There are so many people living in Pennsylvania who are struggling with a meperidine (Demerol) addiction. Rehab offers them the support they need to get clean, but many do not see that as a viable option for them. They may think that it will not work, or that they would be wasting their time.
But the truth is that for people who are addicted to meperidine, getting treatment offers them the best chance of being successful. It can be really difficult to stop using this drug, but with the right support, it can be done. We want to help people understand more about Demerol addiction and where they can find a quality rehab program in Philadelphia.
What is Meperidine (Demerol)?
Meperidine is the generic name for Demerol, which is an opioid pain reliever. This medication is a bit stronger than others in its classification, such as Vicodin. Doctors prescribe it to help people who are struggling with moderate to severe pain.

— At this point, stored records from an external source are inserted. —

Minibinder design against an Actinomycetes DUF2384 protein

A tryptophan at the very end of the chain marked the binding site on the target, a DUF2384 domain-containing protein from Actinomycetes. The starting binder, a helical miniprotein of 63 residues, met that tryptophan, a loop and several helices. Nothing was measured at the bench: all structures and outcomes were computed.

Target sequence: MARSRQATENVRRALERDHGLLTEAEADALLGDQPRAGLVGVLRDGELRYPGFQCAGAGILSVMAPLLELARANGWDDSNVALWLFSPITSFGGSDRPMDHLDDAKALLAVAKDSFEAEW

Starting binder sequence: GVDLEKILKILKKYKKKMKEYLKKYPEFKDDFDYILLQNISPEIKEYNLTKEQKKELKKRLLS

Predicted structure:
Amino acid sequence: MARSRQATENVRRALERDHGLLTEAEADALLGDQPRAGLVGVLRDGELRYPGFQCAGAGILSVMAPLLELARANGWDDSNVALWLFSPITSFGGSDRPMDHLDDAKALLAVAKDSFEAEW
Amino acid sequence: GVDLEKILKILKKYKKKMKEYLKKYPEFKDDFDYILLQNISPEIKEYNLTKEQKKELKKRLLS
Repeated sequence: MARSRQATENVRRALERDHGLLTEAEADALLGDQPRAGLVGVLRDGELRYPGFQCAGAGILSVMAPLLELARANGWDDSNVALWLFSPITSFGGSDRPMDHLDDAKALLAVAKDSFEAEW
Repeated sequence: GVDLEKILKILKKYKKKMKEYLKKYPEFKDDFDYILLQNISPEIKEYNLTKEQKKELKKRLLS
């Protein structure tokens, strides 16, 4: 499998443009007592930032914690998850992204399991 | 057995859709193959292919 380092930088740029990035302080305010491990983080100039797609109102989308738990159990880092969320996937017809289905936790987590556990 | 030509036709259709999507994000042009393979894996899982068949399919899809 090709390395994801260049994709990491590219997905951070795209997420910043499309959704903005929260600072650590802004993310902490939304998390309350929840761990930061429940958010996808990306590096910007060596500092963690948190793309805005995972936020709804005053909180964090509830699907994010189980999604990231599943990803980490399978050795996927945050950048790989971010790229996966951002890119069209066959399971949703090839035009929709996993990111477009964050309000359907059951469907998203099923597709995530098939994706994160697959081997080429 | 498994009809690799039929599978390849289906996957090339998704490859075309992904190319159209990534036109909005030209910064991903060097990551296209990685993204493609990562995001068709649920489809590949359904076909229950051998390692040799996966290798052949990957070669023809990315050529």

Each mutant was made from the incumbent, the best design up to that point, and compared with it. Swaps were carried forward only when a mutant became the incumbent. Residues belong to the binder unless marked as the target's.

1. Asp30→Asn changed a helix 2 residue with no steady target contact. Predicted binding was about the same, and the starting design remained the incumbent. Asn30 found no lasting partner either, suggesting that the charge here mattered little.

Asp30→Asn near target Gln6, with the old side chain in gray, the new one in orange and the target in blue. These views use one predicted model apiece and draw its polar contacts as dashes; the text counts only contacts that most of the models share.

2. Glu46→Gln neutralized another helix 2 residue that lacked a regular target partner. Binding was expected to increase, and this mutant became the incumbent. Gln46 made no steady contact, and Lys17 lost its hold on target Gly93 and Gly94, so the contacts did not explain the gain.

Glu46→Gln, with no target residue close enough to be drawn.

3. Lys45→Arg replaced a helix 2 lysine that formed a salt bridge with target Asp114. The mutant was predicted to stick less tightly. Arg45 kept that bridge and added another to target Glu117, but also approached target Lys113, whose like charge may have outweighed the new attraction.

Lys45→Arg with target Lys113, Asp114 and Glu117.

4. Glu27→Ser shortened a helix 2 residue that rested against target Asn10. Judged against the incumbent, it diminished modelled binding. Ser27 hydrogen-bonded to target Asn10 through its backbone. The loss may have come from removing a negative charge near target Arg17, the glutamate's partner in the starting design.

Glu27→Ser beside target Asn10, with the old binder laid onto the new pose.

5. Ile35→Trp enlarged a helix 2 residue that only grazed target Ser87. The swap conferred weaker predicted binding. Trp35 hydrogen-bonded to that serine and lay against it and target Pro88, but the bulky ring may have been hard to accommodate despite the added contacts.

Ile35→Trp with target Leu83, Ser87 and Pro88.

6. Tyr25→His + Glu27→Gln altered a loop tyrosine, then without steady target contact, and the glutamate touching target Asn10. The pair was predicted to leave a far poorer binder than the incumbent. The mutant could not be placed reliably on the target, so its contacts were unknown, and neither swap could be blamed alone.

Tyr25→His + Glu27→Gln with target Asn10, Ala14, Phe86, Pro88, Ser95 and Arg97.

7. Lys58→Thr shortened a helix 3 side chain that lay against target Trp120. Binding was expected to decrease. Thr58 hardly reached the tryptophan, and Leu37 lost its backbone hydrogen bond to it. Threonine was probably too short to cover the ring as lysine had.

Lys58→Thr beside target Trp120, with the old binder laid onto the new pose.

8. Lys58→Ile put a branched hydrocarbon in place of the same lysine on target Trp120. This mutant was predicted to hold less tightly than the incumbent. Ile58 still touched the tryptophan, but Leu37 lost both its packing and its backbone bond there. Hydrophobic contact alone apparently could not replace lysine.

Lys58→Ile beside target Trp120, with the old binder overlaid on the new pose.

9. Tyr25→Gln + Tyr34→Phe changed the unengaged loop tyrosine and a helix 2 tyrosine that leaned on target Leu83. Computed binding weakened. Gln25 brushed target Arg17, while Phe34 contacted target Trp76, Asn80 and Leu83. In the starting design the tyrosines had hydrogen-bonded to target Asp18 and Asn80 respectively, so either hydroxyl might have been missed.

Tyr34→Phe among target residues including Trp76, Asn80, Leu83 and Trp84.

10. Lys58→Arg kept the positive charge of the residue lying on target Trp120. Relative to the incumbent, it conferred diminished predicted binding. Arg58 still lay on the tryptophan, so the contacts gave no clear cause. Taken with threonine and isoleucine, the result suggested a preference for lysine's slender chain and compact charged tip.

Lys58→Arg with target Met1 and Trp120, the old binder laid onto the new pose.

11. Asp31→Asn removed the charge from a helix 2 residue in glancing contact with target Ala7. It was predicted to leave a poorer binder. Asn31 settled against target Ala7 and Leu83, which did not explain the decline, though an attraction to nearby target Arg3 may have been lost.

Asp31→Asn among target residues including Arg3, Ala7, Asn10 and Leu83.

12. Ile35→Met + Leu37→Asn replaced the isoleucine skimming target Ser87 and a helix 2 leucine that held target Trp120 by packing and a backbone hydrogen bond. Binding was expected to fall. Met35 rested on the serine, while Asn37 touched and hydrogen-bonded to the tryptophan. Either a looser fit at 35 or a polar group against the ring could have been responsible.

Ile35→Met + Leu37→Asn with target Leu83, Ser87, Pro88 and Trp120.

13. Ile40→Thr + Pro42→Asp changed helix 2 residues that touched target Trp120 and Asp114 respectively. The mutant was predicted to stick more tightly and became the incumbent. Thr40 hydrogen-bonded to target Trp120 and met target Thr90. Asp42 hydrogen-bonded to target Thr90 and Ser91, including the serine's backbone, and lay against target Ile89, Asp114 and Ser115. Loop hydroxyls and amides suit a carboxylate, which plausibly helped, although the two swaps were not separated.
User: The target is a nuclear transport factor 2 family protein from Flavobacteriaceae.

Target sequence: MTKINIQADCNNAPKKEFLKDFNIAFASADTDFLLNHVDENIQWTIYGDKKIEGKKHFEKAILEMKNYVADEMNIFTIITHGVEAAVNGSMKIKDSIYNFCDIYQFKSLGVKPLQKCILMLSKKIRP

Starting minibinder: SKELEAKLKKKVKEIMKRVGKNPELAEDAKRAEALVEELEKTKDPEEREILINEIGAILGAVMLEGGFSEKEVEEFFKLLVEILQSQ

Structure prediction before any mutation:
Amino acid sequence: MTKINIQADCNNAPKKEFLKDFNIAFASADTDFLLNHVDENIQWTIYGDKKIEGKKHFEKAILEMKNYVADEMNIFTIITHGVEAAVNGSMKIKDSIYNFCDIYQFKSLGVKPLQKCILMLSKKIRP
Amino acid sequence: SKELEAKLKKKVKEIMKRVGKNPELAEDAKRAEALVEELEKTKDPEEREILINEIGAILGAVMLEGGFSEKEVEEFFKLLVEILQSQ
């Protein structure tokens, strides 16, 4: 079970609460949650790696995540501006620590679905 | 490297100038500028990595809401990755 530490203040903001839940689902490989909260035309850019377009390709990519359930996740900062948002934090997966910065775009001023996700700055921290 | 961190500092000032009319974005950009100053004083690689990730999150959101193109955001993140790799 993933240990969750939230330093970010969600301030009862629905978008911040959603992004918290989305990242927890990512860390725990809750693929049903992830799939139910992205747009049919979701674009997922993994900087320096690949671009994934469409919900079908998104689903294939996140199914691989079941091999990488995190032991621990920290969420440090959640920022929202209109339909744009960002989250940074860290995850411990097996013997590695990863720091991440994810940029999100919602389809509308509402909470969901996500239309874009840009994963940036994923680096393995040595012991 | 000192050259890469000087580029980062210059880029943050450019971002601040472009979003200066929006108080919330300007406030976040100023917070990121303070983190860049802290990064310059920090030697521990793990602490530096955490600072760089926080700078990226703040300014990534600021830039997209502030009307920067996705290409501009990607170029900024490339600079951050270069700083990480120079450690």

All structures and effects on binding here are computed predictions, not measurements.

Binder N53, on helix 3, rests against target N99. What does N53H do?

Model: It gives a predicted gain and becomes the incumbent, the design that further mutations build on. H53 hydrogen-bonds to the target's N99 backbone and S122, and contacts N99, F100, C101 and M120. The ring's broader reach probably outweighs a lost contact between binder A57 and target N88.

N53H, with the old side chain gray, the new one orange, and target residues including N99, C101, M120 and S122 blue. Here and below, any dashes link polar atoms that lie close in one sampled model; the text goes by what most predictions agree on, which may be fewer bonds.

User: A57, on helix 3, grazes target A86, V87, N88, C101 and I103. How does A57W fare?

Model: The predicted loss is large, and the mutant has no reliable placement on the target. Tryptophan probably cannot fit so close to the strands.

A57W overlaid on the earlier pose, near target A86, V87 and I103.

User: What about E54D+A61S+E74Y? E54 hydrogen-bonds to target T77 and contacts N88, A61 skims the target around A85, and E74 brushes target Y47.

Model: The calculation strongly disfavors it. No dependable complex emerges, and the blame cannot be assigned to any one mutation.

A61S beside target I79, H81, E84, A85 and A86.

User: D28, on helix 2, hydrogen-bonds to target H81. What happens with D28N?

Meperidine is typically only given to patients in a hospital setting because of the risk of abuse. But occasionally, it may be prescribed for people to use at home. It is also sold on the streets for recreational purposes. People may buy it under the street names, Pain Killer and Demmies.
How do People Get Addicted to Meperidine?
People typically get addicted to Meperidine in one of two ways. They either do so accidentally or because they have been abusing this drug for recreational purposes.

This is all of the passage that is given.